■ **Requirement**
Wherever "SKEAYEILKKEFEEQKEVVKKSKHPEPYIKQLKKDFKTLVELLKNGFSLDVTLEIFEKVFKTVLERIKQE" appears in a line of the listing, that line should be returned.
:::
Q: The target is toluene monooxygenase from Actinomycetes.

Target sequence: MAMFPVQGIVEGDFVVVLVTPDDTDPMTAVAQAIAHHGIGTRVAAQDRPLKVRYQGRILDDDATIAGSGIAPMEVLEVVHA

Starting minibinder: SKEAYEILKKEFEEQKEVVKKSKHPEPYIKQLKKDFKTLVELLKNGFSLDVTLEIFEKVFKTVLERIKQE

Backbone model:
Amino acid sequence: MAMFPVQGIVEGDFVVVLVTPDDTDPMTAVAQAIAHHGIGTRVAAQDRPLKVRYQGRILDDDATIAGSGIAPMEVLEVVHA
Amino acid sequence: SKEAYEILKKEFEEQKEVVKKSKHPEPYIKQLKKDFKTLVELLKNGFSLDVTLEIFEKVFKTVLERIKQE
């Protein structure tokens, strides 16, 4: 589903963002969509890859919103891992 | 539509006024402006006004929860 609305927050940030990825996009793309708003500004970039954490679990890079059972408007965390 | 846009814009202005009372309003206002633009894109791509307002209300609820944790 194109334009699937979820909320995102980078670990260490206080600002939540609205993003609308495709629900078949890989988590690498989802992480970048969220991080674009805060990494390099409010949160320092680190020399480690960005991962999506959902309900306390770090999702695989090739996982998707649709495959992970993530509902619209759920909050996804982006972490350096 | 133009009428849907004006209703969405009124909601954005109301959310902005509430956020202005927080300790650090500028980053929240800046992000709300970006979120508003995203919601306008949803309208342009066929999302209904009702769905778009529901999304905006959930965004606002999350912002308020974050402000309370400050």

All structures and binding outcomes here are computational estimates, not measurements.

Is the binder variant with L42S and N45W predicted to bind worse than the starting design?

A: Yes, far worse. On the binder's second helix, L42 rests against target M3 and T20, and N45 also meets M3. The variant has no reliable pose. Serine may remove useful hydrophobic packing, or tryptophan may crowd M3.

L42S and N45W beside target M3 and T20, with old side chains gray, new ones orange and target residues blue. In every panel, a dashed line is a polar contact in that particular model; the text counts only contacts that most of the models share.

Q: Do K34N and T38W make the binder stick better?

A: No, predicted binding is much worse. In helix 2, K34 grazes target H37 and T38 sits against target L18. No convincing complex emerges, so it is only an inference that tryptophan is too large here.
:::
■ **Reply to the task**
Starting minibinder: SKEAYEILKKEFEEQKEVVKKSKHPEPYIKQLKKDFKTLVELLKNGFSLDVTLEIFEKVFKTVLERIKQE
Amino acid sequence: SKEAYEILKKEFEEQKEVVKKSKHPEPYIKQLKKDFKTLVELLKNGFSLDVTLEIFEKVFKTVLERIKQE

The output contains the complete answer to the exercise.